====== Extracted information
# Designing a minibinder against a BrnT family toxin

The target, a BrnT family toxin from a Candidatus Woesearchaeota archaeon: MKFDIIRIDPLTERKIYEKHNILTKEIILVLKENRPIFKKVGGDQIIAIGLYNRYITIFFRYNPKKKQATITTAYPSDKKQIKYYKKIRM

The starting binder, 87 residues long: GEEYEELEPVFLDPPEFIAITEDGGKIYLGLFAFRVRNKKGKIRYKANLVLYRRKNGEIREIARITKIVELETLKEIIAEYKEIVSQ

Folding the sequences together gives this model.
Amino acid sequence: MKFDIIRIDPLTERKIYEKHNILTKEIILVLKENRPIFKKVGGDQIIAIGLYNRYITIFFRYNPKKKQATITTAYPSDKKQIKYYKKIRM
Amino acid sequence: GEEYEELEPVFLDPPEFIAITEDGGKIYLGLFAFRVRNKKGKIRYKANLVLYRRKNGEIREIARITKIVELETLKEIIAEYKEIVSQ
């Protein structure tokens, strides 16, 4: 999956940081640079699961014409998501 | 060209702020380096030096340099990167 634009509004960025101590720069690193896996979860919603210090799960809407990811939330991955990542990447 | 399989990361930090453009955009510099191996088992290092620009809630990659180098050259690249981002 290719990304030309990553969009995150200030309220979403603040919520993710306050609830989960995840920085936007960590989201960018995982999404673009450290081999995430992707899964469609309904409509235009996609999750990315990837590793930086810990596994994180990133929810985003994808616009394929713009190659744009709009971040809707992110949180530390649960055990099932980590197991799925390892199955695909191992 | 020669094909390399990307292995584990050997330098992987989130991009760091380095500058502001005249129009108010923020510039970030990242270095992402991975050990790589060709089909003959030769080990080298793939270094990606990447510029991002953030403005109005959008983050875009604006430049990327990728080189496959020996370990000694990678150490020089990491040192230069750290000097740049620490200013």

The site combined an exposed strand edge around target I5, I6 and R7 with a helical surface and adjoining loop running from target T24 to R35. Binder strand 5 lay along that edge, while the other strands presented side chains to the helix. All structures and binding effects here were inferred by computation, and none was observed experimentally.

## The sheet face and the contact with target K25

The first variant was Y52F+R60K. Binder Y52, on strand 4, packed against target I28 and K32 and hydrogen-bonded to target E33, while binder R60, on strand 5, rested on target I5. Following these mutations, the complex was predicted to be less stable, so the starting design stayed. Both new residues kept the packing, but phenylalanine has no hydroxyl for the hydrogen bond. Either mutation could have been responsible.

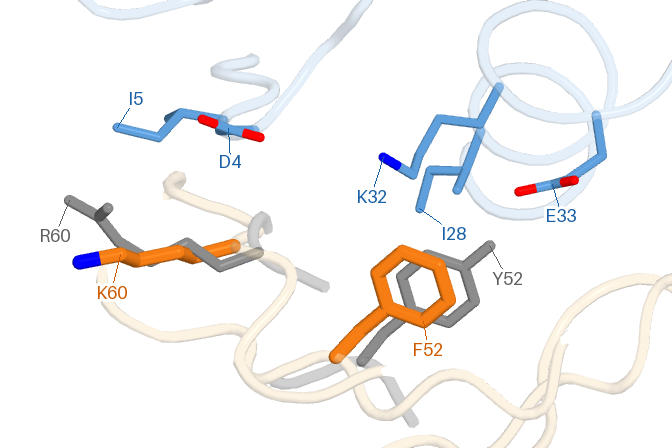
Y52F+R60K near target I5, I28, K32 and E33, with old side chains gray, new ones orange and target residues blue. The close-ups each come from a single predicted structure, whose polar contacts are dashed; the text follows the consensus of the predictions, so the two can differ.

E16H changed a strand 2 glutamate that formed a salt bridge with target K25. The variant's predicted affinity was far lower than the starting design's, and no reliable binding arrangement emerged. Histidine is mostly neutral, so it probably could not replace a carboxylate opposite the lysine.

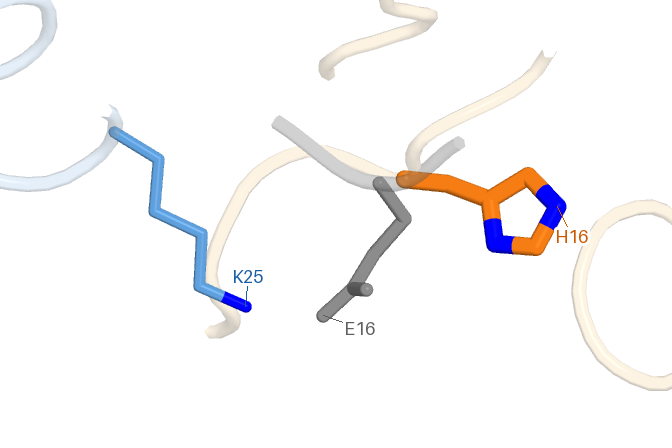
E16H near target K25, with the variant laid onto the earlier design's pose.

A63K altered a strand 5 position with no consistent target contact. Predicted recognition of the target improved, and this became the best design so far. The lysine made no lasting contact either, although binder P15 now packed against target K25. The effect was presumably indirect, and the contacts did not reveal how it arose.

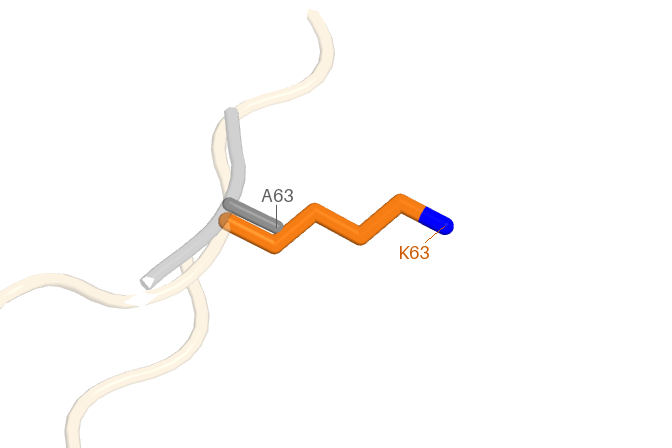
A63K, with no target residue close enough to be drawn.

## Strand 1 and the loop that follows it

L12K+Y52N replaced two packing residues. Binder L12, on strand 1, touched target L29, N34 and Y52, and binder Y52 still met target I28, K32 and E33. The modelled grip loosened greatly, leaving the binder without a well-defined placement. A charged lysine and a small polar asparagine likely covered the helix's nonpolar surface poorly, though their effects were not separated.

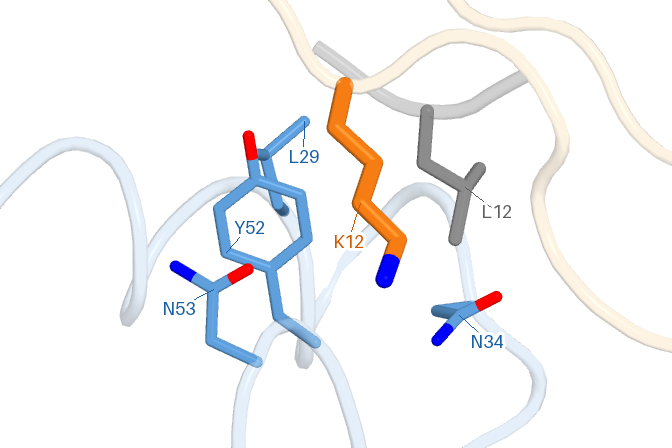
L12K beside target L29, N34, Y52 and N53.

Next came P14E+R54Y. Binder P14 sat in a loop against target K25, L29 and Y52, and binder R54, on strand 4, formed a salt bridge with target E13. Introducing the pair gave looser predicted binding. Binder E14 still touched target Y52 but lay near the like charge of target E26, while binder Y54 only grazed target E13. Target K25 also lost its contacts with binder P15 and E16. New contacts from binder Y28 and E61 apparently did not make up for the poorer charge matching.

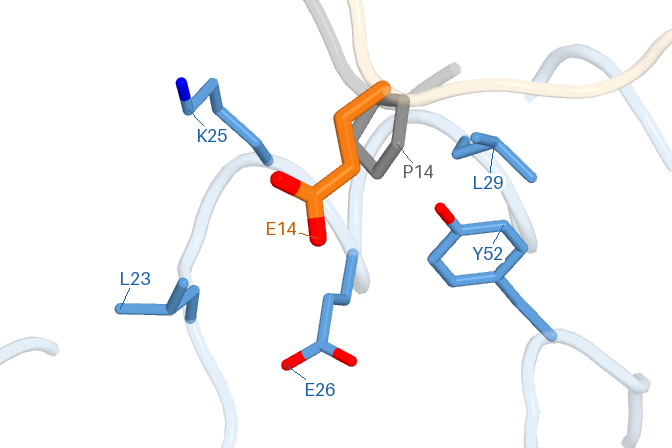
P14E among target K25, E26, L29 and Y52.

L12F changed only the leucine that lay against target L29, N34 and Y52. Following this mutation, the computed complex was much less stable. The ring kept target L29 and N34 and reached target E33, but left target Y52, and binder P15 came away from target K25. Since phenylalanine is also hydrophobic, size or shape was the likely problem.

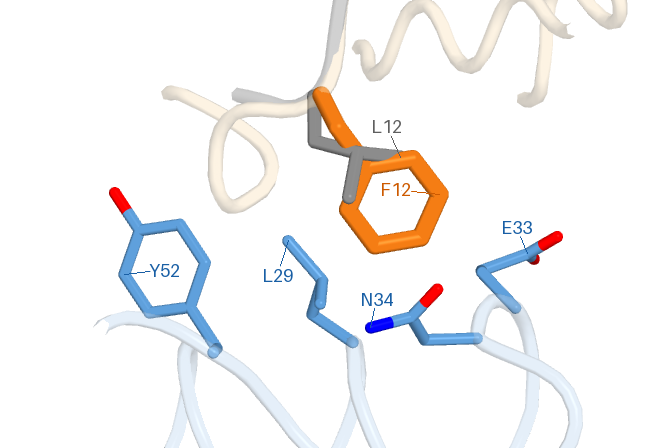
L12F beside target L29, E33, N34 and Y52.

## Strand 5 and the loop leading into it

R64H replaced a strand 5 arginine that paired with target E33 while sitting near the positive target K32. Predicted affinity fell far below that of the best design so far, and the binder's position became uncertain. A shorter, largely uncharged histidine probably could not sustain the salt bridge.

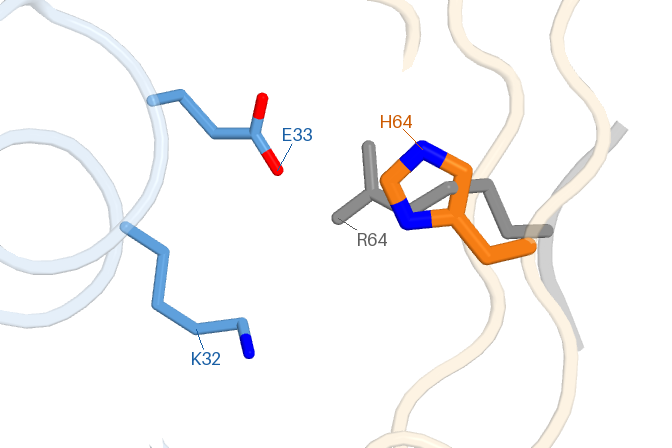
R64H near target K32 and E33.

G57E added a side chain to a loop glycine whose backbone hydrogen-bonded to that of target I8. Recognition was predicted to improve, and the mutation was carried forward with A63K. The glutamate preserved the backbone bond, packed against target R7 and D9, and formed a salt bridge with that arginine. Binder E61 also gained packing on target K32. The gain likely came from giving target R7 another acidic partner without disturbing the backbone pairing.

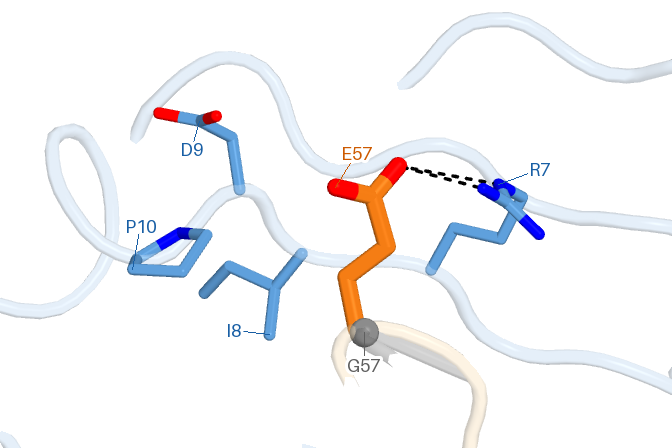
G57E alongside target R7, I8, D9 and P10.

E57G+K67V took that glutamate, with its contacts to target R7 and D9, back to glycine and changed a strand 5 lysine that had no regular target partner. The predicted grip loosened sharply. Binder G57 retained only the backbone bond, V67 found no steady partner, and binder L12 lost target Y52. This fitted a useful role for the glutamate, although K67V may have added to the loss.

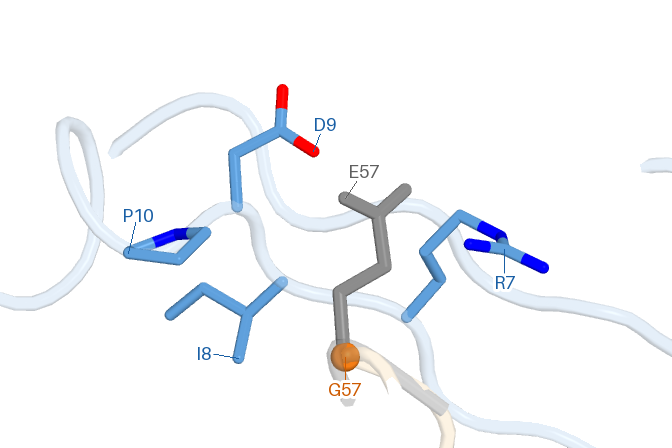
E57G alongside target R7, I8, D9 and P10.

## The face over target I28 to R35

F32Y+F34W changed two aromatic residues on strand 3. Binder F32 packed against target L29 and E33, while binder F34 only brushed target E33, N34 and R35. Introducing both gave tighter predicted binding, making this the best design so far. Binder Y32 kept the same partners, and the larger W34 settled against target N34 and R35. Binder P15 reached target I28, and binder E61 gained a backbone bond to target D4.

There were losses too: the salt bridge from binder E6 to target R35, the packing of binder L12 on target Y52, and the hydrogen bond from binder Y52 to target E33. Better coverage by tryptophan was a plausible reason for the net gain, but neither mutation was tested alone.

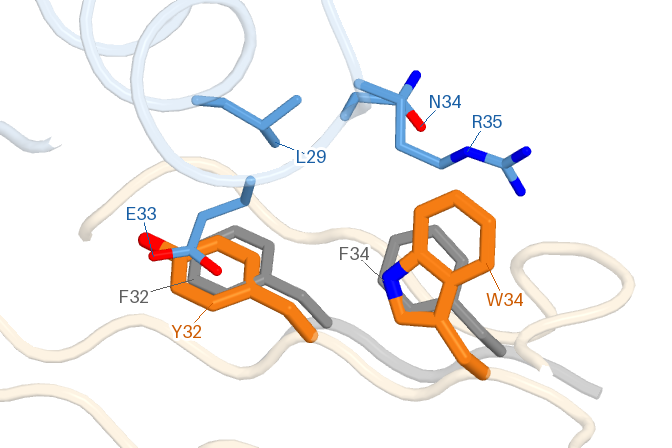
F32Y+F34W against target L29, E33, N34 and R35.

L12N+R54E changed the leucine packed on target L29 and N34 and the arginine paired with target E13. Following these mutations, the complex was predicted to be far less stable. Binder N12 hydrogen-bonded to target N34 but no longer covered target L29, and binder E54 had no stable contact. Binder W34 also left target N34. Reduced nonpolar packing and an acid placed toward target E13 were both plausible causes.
============
* **What the exercise asks**: The complete listing must be transcribed verbatim, and all pictures are to be omitted.

* **Exercise output**:
# Designing a minibinder against a BrnT family toxin

The target, a BrnT family toxin from a Candidatus Woesearchaeota archaeon: MKFDIIRIDPLTERKIYEKHNILTKEIILVLKENRPIFKKVGGDQIIAIGLYNRYITIFFRYNPKKKQATITTAYPSDKKQIKYYKKIRM

The starting binder, 87 residues long: GEEYEELEPVFLDPPEFIAITEDGGKIYLGLFAFRVRNKKGKIRYKANLVLYRRKNGEIREIARITKIVELETLKEIIAEYKEIVSQ

Folding the sequences together gives this model.
Amino acid sequence: MKFDIIRIDPLTERKIYEKHNILTKEIILVLKENRPIFKKVGGDQIIAIGLYNRYITIFFRYNPKKKQATITTAYPSDKKQIKYYKKIRM
Amino acid sequence: GEEYEELEPVFLDPPEFIAITEDGGKIYLGLFAFRVRNKKGKIRYKANLVLYRRKNGEIREIARITKIVELETLKEIIAEYKEIVSQ
């Protein structure tokens, strides 16, 4: 999956940081640079699961014409998501 | 060209702020380096030096340099990167 634009509004960025101590720069690193896996979860919603210090799960809407990811939330991955990542990447 | 399989990361930090453009955009510099191996088992290092620009809630990659180098050259690249981002 290719990304030309990553969009995150200030309220979403603040919520993710306050609830989960995840920085936007960590989201960018995982999404673009450290081999995430992707899964469609309904409509235009996609999750990315990837590793930086810990596994994180990133929810985003994808616009394929713009190659744009709009971040809707992110949180530390649960055990099932980590197991799925390892199955695909191992 | 020669094909390399990307292995584990050997330098992987989130991009760091380095500058502001005249129009108010923020510039970030990242270095992402991975050990790589060709089909003959030769080990080298793939270094990606990447510029991002953030403005109005959008983050875009604006430049990327990728080189496959020996370990000694990678150490020089990491040192230069750290000097740049620490200013």

The site combined an exposed strand edge around target I5, I6 and R7 with a helical surface and adjoining loop running from target T24 to R35. Binder strand 5 lay along that edge, while the other strands presented side chains to the helix. All structures and binding effects here were inferred by computation, and none was observed experimentally.

## The sheet face and the contact with target K25

The first variant was Y52F+R60K. Binder Y52, on strand 4, packed against target I28 and K32 and hydrogen-bonded to target E33, while binder R60, on strand 5, rested on target I5. Following these mutations, the complex was predicted to be less stable, so the starting design stayed. Both new residues kept the packing, but phenylalanine has no hydroxyl for the hydrogen bond. Either mutation could have been responsible.

Y52F+R60K near target I5, I28, K32 and E33, with old side chains gray, new ones orange and target residues blue. The close-ups each come from a single predicted structure, whose polar contacts are dashed; the text follows the consensus of the predictions, so the two can differ.

E16H changed a strand 2 glutamate that formed a salt bridge with target K25. The variant's predicted affinity was far lower than the starting design's, and no reliable binding arrangement emerged. Histidine is mostly neutral, so it probably could not replace a carboxylate opposite the lysine.

E16H near target K25, with the variant laid onto the earlier design's pose.

A63K altered a strand 5 position with no consistent target contact. Predicted recognition of the target improved, and this became the best design so far. The lysine made no lasting contact either, although binder P15 now packed against target K25. The effect was presumably indirect, and the contacts did not reveal how it arose.

A63K, with no target residue close enough to be drawn.

## Strand 1 and the loop that follows it

L12K+Y52N replaced two packing residues. Binder L12, on strand 1, touched target L29, N34 and Y52, and binder Y52 still met target I28, K32 and E33. The modelled grip loosened greatly, leaving the binder without a well-defined placement. A charged lysine and a small polar asparagine likely covered the helix's nonpolar surface poorly, though their effects were not separated.

L12K beside target L29, N34, Y52 and N53.

Next came P14E+R54Y. Binder P14 sat in a loop against target K25, L29 and Y52, and binder R54, on strand 4, formed a salt bridge with target E13. Introducing the pair gave looser predicted binding. Binder E14 still touched target Y52 but lay near the like charge of target E26, while binder Y54 only grazed target E13. Target K25 also lost its contacts with binder P15 and E16. New contacts from binder Y28 and E61 apparently did not make up for the poorer charge matching.

P14E among target K25, E26, L29 and Y52.

L12F changed only the leucine that lay against target L29, N34 and Y52. Following this mutation, the computed complex was much less stable. The ring kept target L29 and N34 and reached target E33, but left target Y52, and binder P15 came away from target K25. Since phenylalanine is also hydrophobic, size or shape was the likely problem.

L12F beside target L29, E33, N34 and Y52.

## Strand 5 and the loop leading into it

R64H replaced a strand 5 arginine that paired with target E33 while sitting near the positive target K32. Predicted affinity fell far below that of the best design so far, and the binder's position became uncertain. A shorter, largely uncharged histidine probably could not sustain the salt bridge.

R64H near target K32 and E33.

G57E added a side chain to a loop glycine whose backbone hydrogen-bonded to that of target I8. Recognition was predicted to improve, and the mutation was carried forward with A63K. The glutamate preserved the backbone bond, packed against target R7 and D9, and formed a salt bridge with that arginine. Binder E61 also gained packing on target K32. The gain likely came from giving target R7 another acidic partner without disturbing the backbone pairing.

G57E alongside target R7, I8, D9 and P10.

E57G+K67V took that glutamate, with its contacts to target R7 and D9, back to glycine and changed a strand 5 lysine that had no regular target partner. The predicted grip loosened sharply. Binder G57 retained only the backbone bond, V67 found no steady partner, and binder L12 lost target Y52. This fitted a useful role for the glutamate, although K67V may have added to the loss.

E57G alongside target R7, I8, D9 and P10.

## The face over target I28 to R35

F32Y+F34W changed two aromatic residues on strand 3. Binder F32 packed against target L29 and E33, while binder F34 only brushed target E33, N34 and R35. Introducing both gave tighter predicted binding, making this the best design so far. Binder Y32 kept the same partners, and the larger W34 settled against target N34 and R35. Binder P15 reached target I28, and binder E61 gained a backbone bond to target D4.

There were losses too: the salt bridge from binder E6 to target R35, the packing of binder L12 on target Y52, and the hydrogen bond from binder Y52 to target E33. Better coverage by tryptophan was a plausible reason for the net gain, but neither mutation was tested alone.

F32Y+F34W against target L29, E33, N34 and R35.

L12N+R54E changed the leucine packed on target L29 and N34 and the arginine paired with target E13. Following these mutations, the complex was predicted to be far less stable. Binder N12 hydrogen-bonded to target N34 but no longer covered target L29, and binder E54 had no stable contact. Binder W34 also left target N34. Reduced nonpolar packing and an acid placed toward target E13 were both plausible causes.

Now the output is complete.